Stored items
━━━━━━━━━━━━━━━━━━━━━━━━━━━━━━

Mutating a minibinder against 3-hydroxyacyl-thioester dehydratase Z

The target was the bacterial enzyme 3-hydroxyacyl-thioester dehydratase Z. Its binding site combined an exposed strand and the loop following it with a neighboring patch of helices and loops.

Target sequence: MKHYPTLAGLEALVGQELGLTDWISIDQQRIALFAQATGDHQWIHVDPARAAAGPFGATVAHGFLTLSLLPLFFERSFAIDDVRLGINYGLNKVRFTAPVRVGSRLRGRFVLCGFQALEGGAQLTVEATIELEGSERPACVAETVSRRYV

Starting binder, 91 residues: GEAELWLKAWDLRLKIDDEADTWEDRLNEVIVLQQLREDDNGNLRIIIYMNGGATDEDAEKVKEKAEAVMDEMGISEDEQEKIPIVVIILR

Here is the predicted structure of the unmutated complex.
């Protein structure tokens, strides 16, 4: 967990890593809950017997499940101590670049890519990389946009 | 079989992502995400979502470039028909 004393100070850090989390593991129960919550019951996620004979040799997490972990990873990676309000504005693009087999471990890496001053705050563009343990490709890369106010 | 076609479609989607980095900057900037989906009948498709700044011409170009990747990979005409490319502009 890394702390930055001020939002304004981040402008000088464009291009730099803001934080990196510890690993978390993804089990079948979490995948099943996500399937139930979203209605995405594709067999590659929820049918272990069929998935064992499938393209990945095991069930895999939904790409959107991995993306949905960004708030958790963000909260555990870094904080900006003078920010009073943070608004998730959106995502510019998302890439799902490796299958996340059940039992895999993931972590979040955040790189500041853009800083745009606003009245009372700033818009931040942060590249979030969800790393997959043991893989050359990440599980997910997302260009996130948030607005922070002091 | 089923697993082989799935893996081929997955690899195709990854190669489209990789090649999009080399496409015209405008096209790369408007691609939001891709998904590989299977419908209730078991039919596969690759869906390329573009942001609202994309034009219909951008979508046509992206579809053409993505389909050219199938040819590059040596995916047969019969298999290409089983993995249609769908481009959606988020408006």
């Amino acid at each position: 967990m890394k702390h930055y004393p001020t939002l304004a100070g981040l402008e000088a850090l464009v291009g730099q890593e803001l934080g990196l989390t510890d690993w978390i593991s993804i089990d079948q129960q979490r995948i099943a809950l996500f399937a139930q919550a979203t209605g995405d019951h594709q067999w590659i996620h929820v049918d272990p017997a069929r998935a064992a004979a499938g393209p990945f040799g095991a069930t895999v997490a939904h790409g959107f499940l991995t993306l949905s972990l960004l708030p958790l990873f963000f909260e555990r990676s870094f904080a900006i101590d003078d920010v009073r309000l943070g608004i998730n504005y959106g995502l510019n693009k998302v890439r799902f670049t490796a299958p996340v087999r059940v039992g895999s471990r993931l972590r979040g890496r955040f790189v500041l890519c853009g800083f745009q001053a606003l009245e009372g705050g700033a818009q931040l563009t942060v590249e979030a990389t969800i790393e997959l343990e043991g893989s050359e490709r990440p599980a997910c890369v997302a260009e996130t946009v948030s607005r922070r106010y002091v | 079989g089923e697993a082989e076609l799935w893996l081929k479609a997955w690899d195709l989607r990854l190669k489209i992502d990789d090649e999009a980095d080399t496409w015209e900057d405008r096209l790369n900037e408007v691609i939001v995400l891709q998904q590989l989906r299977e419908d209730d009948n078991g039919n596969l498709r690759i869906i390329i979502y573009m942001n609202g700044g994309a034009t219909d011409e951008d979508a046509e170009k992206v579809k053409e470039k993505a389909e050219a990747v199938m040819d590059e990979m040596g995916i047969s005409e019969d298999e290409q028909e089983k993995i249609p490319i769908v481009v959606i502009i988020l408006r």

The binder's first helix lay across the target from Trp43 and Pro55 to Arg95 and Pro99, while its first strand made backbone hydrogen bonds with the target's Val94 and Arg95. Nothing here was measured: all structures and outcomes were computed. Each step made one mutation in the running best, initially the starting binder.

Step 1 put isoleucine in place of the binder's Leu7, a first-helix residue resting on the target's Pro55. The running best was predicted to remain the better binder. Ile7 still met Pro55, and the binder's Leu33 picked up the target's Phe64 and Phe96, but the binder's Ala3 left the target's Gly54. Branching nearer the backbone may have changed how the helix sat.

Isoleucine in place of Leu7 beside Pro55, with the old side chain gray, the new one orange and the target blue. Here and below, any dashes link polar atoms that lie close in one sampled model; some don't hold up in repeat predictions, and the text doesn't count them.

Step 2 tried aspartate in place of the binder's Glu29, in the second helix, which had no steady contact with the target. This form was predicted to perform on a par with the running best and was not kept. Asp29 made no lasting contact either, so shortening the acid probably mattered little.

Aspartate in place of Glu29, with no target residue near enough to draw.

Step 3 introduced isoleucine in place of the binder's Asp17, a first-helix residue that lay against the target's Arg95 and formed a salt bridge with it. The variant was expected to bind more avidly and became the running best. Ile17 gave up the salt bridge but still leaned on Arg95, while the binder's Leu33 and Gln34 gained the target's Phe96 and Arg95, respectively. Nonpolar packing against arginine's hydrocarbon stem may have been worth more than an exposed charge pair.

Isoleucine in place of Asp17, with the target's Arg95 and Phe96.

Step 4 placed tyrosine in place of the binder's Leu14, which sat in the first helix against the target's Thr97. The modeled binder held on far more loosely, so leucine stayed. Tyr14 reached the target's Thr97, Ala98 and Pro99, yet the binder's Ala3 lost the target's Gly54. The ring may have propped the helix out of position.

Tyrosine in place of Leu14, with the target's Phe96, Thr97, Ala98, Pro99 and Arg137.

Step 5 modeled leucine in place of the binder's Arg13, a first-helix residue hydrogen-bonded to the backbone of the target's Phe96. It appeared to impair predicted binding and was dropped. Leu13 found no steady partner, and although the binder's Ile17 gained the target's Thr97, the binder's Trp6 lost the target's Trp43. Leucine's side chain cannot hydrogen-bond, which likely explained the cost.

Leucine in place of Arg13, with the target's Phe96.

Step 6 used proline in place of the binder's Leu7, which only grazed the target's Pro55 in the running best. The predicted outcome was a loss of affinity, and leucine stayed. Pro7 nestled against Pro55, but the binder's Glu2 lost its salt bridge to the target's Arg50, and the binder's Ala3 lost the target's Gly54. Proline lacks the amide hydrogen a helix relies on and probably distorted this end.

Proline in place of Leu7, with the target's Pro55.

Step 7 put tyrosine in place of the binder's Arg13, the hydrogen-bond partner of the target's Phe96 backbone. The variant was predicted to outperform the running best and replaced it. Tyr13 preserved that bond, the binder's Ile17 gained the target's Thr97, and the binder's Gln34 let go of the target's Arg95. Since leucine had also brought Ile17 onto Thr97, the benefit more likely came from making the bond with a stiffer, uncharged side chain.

━━━━━━━━━━━━━━━━━━━━━━━━━━━━━━

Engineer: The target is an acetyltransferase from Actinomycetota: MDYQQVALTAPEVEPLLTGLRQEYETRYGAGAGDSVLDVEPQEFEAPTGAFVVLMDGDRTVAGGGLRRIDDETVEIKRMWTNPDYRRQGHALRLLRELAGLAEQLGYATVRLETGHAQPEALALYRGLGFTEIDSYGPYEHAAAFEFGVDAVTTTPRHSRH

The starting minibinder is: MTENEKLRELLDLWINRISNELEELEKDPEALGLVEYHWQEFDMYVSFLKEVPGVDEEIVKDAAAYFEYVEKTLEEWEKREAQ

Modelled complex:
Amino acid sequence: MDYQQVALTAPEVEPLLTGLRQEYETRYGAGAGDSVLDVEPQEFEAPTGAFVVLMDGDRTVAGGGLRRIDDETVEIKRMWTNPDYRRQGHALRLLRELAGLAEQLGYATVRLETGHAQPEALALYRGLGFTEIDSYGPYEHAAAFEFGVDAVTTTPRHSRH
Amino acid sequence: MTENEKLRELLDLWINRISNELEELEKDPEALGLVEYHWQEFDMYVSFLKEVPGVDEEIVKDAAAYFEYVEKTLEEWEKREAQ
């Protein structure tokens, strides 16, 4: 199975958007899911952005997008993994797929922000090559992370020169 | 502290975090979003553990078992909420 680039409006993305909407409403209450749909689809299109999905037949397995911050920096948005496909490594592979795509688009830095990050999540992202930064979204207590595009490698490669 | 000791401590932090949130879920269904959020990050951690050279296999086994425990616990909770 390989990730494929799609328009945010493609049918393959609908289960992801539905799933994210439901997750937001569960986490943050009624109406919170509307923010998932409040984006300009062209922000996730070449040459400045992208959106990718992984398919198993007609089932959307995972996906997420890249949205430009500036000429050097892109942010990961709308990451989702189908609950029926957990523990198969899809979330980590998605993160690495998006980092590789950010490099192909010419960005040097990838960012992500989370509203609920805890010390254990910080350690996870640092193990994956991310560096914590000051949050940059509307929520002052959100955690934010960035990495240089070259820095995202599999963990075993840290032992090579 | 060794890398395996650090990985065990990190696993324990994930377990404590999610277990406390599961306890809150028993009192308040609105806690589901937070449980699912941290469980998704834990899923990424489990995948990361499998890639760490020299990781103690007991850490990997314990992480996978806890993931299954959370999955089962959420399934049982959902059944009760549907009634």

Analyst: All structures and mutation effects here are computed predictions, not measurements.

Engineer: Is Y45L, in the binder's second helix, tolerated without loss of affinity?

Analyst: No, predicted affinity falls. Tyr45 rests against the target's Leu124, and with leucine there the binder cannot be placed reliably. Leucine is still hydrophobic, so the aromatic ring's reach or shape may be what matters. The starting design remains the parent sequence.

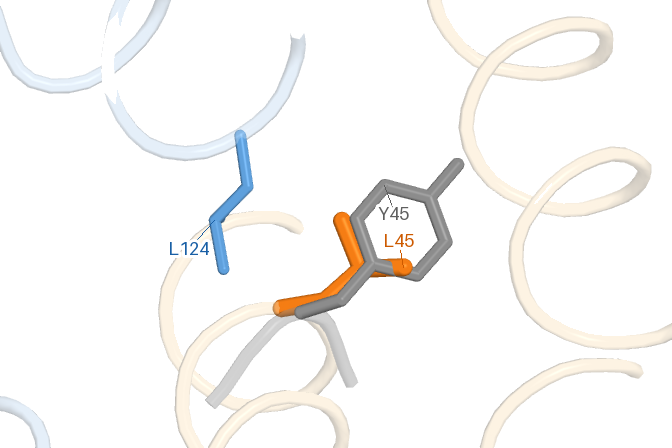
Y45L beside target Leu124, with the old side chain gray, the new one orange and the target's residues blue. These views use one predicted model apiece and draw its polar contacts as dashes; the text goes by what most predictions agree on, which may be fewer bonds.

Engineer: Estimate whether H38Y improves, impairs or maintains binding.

━━━━━━━━━━━━━━━━━━━━━━━━━━━━━━

▶ Aim of the task: The answer is a number only: how many lines of the data above include "Proline"?

▶ Output: 2